DIANA BAILLERES/ESPECIAL
Los Álamos en el bello estado de New Mexico, es actualmente el asiento del Laboratorio de Investigación Nacional de Estados Unidos. Es una pequeña ciudad moderna donde habitan solamente quienes trabajan en esa institución y todas las que se relacionan con sus actividades, ahora ampliadas por la investigación biomédica y otros proyectos como la nanotecnología y la terapia nuclear.
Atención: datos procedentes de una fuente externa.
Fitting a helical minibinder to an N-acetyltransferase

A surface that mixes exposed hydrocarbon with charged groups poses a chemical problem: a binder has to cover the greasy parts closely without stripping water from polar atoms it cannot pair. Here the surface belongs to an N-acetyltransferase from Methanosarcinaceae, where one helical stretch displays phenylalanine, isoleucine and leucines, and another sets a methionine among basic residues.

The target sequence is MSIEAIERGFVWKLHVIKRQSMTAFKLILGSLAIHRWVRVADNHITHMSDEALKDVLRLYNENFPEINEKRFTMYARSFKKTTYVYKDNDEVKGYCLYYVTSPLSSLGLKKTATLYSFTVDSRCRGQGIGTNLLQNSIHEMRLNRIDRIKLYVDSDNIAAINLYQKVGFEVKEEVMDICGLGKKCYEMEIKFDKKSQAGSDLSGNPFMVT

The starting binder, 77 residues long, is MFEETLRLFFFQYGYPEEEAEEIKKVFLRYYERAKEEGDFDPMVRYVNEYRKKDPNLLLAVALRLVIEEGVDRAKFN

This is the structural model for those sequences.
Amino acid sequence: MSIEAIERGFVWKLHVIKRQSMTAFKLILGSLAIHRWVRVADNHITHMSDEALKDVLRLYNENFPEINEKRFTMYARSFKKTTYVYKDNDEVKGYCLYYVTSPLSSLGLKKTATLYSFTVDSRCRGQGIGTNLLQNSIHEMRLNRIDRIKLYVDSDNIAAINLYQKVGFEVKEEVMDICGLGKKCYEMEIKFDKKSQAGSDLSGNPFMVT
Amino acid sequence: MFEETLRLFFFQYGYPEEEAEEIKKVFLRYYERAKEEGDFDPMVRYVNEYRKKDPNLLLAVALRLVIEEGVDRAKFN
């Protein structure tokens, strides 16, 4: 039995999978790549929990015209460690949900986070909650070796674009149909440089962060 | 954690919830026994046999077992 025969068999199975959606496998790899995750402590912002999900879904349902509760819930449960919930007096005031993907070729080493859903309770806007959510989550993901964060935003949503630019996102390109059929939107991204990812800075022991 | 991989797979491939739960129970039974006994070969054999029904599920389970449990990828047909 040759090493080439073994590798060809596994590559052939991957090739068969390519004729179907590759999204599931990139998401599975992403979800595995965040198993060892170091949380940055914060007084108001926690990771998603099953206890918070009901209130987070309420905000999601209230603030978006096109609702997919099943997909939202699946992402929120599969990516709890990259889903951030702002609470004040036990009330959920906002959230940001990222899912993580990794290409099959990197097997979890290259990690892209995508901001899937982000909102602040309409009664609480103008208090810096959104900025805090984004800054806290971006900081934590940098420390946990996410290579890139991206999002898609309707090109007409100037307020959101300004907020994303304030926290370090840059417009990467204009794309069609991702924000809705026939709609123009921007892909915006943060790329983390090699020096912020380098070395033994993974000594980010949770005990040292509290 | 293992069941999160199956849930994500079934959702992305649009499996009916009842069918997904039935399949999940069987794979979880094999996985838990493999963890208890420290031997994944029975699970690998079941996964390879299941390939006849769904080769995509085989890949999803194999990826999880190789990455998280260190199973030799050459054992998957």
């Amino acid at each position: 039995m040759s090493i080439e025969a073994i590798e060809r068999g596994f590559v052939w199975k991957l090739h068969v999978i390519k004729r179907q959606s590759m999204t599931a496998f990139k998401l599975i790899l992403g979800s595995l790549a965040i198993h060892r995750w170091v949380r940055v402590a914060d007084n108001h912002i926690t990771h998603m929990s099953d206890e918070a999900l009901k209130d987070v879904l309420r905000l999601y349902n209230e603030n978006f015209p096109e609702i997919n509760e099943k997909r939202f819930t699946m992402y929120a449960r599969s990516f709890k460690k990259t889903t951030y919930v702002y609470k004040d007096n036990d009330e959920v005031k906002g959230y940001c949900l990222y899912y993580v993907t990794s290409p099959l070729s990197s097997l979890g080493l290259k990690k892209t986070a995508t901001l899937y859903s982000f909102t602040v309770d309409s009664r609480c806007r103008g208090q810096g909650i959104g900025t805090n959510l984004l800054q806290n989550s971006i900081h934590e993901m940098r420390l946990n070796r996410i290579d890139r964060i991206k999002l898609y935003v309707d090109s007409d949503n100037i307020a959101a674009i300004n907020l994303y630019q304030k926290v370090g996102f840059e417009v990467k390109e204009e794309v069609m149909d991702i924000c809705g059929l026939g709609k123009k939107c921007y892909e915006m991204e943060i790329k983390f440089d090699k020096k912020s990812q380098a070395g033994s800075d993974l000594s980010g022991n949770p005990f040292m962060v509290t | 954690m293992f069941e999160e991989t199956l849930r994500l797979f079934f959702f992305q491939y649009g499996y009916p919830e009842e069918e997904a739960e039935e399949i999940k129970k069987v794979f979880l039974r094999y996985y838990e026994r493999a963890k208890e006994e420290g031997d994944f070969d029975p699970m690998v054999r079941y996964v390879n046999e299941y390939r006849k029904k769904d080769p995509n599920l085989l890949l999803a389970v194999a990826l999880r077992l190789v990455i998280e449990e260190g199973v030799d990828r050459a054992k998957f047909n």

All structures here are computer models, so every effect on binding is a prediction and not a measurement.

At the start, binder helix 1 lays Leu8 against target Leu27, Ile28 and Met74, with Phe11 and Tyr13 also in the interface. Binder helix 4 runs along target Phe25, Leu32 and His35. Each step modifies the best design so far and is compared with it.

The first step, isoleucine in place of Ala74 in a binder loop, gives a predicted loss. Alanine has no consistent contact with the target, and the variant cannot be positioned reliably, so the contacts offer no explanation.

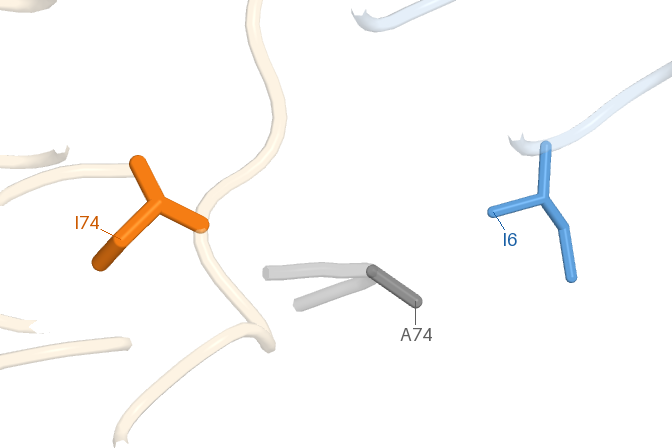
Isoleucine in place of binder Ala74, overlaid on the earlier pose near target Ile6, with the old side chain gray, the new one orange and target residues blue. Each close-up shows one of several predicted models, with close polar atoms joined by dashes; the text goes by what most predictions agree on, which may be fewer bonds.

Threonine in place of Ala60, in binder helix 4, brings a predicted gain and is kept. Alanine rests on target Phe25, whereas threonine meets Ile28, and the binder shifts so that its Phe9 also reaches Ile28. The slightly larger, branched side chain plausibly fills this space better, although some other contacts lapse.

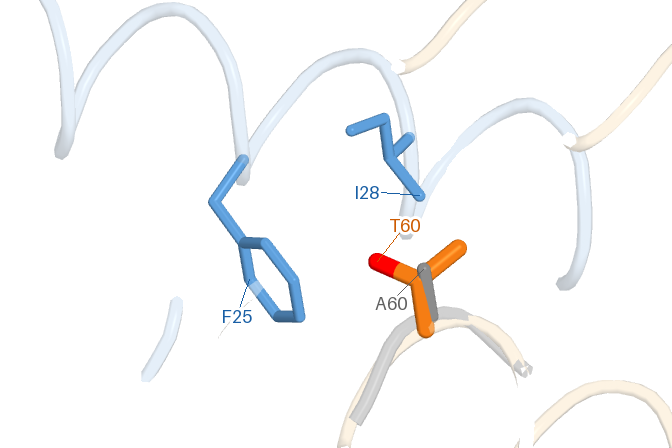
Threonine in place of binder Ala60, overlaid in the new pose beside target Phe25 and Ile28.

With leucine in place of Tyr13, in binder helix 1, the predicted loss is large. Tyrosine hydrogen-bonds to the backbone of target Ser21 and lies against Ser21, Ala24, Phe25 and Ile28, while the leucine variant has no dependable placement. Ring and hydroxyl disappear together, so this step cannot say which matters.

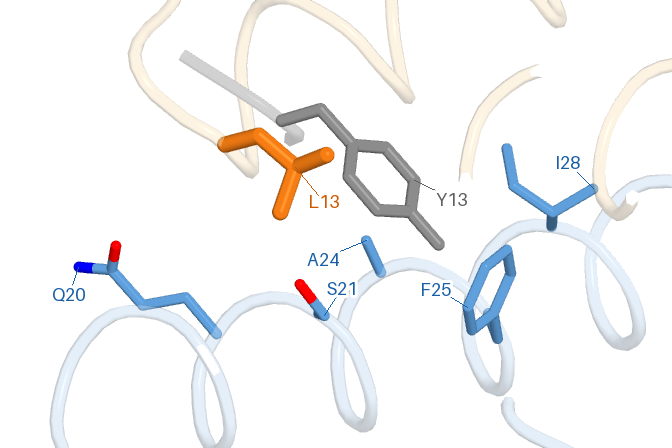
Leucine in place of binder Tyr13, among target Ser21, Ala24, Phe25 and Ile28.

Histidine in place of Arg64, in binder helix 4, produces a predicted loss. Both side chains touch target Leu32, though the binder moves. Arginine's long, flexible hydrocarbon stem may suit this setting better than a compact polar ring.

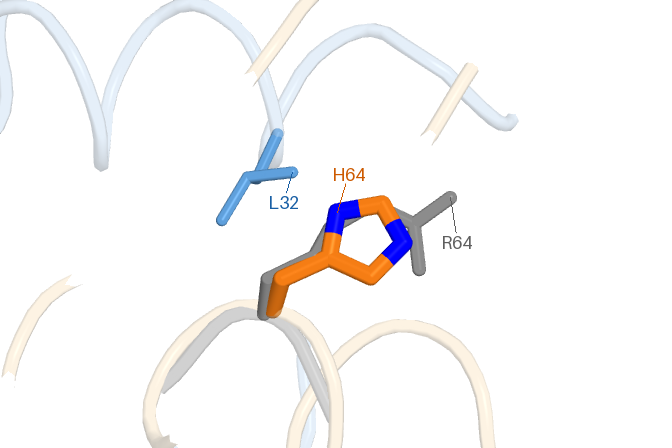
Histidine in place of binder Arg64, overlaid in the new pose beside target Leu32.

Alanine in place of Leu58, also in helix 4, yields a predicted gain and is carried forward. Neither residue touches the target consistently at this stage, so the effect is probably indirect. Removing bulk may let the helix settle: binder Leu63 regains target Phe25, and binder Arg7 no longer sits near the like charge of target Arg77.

Un día estuve allí. Por la mañana habíamos partido de Santa Fe. El viaje hasta Los Álamos fue un trayecto entre montañas boscosas donde aún habitan en libertad osos grizzli. Uno de esos paisajes en los que la fauna se aproxima en demasía al hábitat humano. Pasamos parte del día recorriendo el museo dedicado al Proyecto Manhattan con el cual, el presidente Roosevelt, dio el banderazo en 1942 para la construcción y pruebas de la bomba atómica, en un acto revanchista por el ataque a Pearl Harbor, con el que Japón obligó a Estados Unidos a entrar a la segunda guerra mundial. Todavía se discute en la Historia si el bombardeo atómico fue necesario después de la rendición de parte del eje Roma-Berlín-Tokio en abril de 1945.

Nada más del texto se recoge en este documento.